My eyes were wide like hers once too. I remember that. I remember being seven years old, obsessed with gore and guts: car wrecks and skinned knees, spurting blood and stitches. Anything that brought the insides of a human being outside was my bag. It was all I talked about, too, morbid fat kid that I was: blood and guts, scatological jokes, sex talk and potty humor. That was all I lived for.

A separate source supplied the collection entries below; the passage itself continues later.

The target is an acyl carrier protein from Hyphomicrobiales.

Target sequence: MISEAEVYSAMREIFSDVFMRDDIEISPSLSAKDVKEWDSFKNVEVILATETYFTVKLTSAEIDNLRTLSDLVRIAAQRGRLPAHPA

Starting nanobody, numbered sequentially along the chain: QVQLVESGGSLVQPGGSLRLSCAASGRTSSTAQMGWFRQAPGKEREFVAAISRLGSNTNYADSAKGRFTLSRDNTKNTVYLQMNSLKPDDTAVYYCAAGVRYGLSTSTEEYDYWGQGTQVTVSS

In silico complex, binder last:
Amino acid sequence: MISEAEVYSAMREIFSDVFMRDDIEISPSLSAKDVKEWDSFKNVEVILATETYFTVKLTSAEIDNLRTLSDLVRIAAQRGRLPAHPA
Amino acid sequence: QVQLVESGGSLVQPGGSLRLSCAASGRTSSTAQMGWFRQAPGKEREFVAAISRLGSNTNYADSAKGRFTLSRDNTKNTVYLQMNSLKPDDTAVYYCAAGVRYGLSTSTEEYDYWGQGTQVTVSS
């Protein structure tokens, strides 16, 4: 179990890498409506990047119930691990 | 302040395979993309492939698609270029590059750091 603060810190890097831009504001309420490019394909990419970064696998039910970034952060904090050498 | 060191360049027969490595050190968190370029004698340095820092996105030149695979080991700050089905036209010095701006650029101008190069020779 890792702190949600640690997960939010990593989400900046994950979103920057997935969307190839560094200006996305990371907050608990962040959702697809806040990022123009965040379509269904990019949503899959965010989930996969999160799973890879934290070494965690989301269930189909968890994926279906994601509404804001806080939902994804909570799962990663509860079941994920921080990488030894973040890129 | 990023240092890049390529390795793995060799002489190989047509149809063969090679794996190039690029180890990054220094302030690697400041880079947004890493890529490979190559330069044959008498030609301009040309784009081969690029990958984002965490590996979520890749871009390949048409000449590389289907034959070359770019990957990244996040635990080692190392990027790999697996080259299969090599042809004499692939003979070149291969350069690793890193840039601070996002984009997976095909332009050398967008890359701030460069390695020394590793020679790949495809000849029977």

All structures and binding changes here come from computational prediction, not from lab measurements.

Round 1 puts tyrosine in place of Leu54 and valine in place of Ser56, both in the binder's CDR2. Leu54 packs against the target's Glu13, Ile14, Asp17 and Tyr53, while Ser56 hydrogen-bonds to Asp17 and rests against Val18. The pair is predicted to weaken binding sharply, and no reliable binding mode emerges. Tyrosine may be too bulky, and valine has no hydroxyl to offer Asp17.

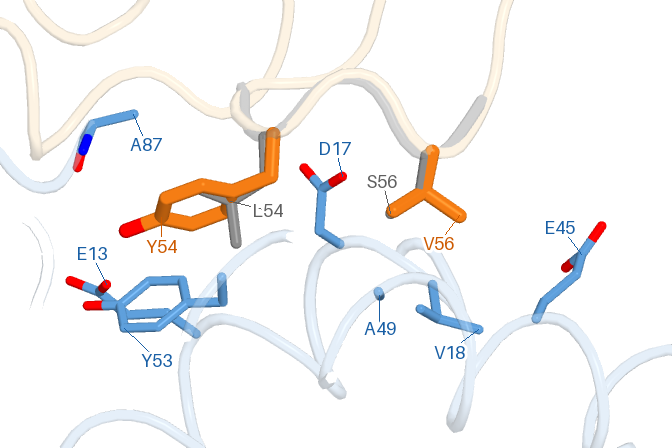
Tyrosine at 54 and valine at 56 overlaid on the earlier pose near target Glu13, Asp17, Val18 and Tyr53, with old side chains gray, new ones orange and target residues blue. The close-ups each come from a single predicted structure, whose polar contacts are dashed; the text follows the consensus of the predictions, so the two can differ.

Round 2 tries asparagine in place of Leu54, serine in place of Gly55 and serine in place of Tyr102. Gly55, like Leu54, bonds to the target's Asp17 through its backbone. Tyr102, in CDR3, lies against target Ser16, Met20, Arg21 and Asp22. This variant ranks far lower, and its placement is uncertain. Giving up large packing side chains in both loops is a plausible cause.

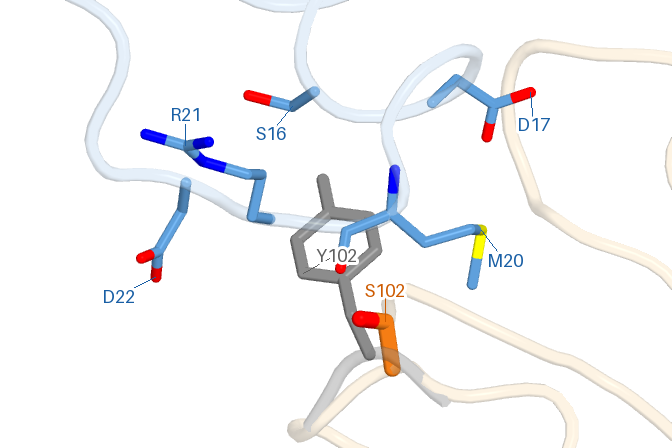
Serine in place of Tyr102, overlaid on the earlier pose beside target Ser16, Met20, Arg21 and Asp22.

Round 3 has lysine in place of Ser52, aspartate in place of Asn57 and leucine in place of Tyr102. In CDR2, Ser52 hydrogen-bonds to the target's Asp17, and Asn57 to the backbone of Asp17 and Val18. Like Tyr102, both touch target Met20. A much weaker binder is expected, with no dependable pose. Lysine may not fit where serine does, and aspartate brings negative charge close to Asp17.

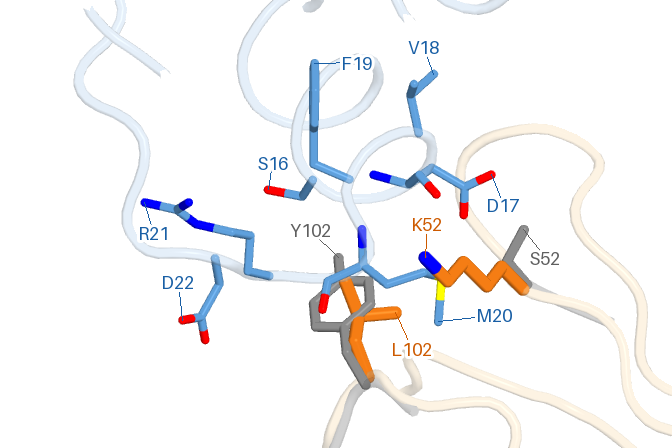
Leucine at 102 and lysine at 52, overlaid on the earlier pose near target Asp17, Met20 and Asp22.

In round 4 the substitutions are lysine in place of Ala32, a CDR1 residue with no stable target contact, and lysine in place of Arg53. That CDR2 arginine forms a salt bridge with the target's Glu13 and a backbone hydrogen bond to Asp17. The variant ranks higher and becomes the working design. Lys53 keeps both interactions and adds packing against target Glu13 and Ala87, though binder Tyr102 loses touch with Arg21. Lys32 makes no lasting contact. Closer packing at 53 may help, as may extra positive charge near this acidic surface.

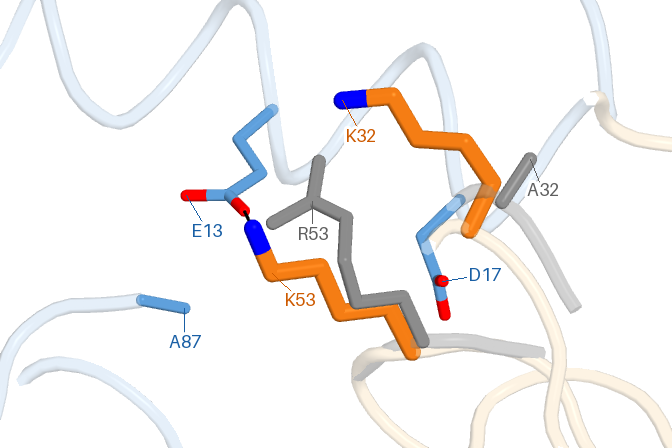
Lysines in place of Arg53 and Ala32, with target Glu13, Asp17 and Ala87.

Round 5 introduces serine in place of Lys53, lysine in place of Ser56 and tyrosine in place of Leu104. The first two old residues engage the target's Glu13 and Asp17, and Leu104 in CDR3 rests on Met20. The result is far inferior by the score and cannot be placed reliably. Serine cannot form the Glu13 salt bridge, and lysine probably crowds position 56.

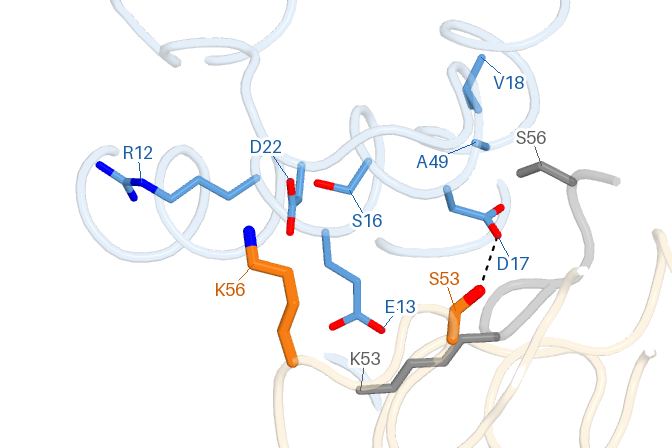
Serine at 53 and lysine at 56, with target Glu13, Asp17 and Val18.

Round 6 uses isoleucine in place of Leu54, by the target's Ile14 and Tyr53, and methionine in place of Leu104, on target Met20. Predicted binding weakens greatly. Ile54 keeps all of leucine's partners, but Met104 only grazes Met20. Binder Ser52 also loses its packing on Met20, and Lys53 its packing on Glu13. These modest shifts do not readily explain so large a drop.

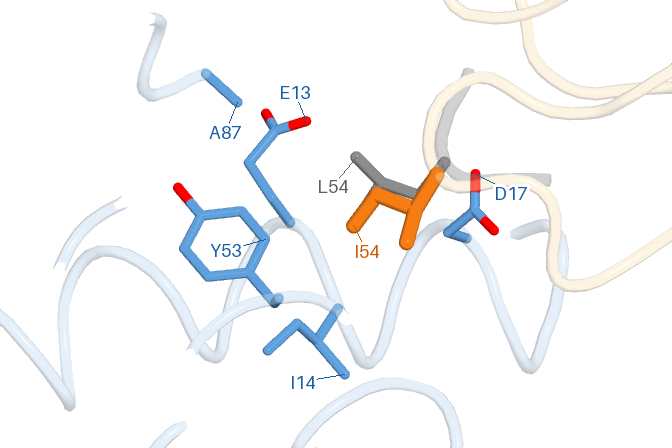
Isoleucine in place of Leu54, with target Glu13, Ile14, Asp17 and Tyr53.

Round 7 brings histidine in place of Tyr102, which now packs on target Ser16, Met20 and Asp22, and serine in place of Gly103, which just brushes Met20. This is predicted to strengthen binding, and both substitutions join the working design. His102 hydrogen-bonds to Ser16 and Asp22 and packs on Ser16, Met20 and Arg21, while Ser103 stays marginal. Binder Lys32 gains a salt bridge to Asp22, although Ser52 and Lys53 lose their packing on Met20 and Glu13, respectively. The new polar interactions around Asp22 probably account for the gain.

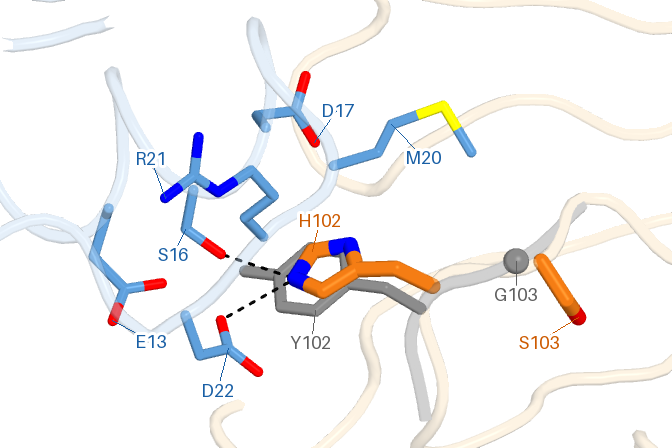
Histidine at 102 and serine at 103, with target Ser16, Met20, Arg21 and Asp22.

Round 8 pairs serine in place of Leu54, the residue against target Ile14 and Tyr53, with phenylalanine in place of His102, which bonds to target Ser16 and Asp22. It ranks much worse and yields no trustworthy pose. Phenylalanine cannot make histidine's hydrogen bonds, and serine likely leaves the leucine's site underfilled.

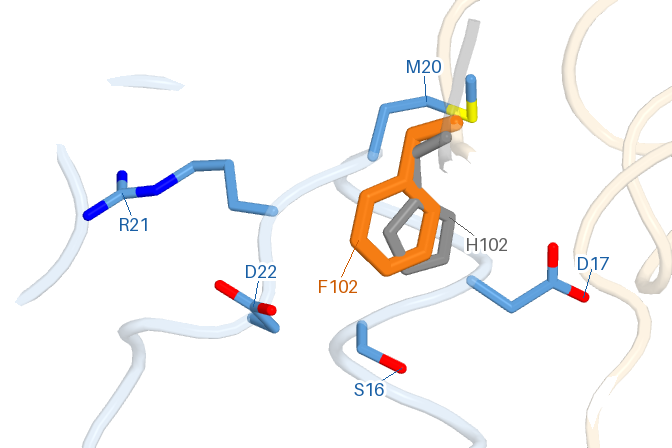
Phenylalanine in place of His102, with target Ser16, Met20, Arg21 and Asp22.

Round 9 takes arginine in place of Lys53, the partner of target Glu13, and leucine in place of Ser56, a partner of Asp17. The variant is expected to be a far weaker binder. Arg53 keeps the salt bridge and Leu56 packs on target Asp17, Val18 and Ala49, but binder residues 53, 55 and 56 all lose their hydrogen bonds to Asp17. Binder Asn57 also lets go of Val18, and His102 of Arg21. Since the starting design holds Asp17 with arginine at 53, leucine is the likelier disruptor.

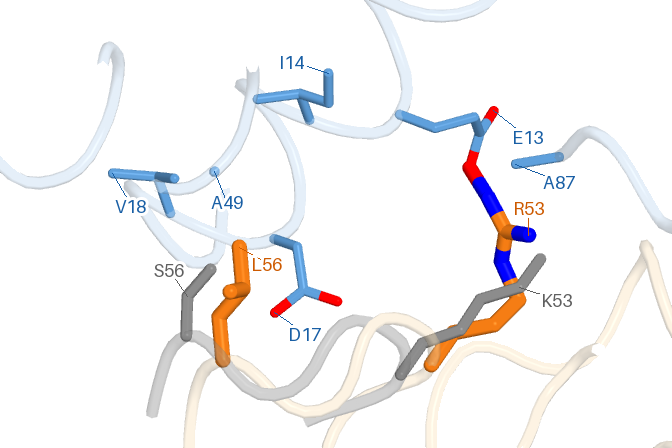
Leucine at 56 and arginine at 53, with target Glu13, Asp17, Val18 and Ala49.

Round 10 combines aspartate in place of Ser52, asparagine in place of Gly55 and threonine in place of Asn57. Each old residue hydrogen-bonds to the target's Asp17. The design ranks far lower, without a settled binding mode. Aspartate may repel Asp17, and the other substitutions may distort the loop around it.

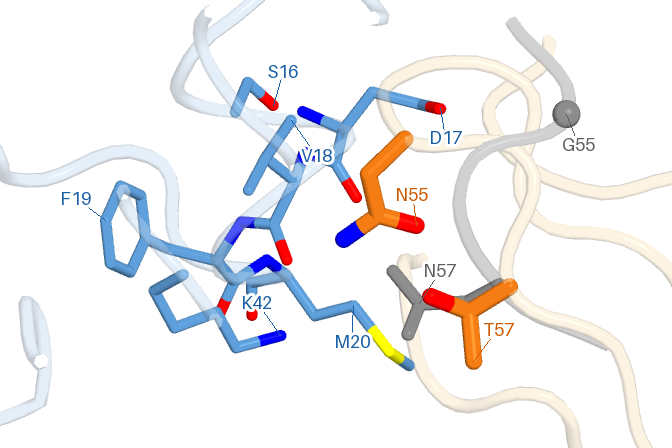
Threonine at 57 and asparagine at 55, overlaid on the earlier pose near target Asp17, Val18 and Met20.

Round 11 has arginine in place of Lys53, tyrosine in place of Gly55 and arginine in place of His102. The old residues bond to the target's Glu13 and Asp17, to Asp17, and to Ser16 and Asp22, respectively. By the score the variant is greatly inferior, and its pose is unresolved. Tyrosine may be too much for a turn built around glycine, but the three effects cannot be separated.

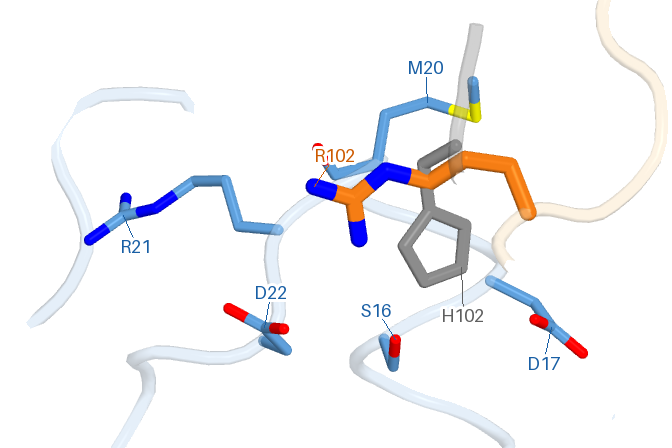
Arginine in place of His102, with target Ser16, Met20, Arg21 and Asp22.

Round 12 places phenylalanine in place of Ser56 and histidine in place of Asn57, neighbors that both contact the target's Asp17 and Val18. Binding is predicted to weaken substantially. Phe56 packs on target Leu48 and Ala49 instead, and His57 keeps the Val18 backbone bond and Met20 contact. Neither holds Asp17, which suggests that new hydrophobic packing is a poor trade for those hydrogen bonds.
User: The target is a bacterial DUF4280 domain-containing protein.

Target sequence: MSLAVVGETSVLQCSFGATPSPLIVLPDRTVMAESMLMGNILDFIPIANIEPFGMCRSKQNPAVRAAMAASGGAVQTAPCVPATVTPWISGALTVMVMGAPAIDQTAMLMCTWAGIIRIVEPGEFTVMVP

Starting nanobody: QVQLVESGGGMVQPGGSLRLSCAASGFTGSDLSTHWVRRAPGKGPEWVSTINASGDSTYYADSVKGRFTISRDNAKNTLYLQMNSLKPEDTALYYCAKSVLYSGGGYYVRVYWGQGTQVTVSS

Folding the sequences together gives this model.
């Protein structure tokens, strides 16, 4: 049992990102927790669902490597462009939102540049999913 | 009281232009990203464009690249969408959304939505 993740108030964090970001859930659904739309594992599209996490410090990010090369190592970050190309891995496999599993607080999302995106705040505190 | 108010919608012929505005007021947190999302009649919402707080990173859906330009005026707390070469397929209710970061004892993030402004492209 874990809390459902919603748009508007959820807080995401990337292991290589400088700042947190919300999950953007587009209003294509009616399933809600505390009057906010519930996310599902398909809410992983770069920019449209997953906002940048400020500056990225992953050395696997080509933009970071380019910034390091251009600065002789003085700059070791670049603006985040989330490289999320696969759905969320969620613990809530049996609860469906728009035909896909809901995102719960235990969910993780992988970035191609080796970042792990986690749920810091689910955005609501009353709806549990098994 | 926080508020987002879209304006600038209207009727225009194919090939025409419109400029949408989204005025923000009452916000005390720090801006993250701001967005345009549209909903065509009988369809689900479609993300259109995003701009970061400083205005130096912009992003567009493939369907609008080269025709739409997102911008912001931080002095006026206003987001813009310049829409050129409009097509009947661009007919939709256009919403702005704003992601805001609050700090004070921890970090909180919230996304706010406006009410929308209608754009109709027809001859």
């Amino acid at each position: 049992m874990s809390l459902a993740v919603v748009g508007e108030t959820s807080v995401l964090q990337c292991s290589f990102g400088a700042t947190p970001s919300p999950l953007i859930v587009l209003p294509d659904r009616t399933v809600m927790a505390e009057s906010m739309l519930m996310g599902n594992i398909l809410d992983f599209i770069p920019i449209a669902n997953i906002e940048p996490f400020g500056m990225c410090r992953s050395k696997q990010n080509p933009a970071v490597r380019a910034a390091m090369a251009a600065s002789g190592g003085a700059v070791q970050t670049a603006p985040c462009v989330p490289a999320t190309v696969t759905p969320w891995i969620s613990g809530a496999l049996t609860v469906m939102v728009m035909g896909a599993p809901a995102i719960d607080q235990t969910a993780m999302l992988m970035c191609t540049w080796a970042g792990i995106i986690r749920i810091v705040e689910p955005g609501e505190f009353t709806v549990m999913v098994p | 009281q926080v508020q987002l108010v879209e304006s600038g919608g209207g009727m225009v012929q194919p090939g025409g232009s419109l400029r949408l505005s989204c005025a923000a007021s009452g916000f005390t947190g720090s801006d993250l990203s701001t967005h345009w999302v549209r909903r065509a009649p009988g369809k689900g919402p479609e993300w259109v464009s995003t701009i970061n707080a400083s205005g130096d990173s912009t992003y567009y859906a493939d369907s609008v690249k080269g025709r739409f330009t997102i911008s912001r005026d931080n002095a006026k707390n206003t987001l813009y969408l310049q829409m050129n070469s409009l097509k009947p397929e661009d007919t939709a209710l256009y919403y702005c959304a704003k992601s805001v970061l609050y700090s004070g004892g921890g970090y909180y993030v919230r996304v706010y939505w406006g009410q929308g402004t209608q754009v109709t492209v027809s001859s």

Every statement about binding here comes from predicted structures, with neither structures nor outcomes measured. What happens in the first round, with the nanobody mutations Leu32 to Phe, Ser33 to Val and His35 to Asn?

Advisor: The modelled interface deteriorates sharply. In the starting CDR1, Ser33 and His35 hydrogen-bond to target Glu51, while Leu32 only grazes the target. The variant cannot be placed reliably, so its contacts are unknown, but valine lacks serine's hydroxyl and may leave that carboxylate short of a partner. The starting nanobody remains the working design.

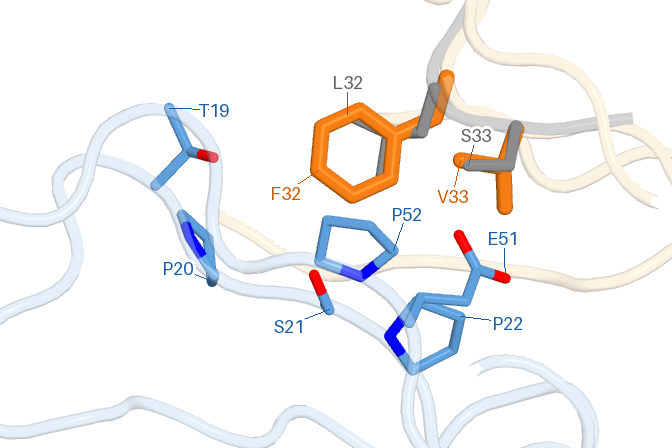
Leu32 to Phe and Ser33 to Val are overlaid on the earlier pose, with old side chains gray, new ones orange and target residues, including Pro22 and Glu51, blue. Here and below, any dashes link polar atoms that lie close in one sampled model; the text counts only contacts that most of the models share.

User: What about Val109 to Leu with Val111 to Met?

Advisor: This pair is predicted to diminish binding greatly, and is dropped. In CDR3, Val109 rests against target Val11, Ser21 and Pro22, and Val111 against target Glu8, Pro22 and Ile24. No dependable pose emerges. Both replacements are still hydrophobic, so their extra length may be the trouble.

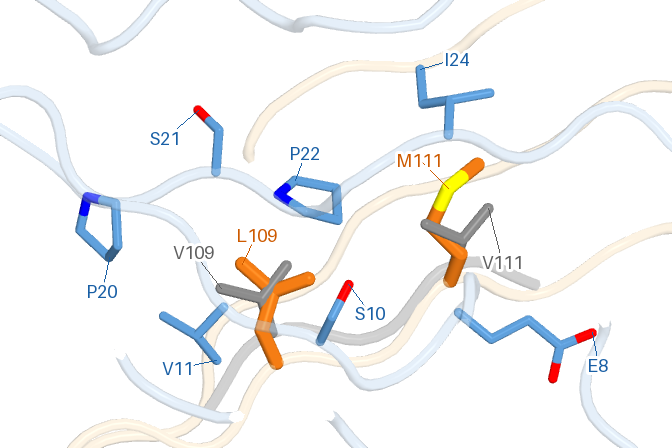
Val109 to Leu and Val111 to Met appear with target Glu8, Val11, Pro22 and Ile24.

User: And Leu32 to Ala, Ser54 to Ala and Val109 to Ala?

If a bird crashed into the garage window, I’d cut its heart out with a butter knife and dissect its brain. If there was a car accident, I’d be there on my bike, eyes glued to the ambulance, to every injury, every speck of blood on the asphalt or steering wheel. That might be his brains! I remember hoping, or “I wonder how high blood would spurt from the jugular?” I hoped somebody’s finger might fall off, so I could see them sew it back on; I’d made plans to scoop up the disembodied digit, ice it in a ziplock bag for the medics. I dreamed of seeing a decapitation. At funerals, I’d gawk at the corpse. I chased hearses. At age 10, I’d dare my girl cousins to pull down their pants so I could figure out their sex-parts. Then at night in the shower, I’d poke and prod, experiment with mine. It wasn’t really about sex so much as science: surgery. I wanted to cut open bodies.

This chick in my OR that day was just like that, just like me: wide-eyed over people’s bodies. As she hovered over my operating table, she didn’t bat an eye at anything—not the abdominal incision, the thick white fatty tissue, dark crimson blood that filled the fresh incision like juice from a melon. She didn’t mind the sickly-Holocaust smell of burning flesh and hair from the cauterizer, or the shriveled drippy sight of a freshly excised ovary: size, shape, and color of an oyster or a grape.

She had the guts and the heart of a surgeon, I could tell.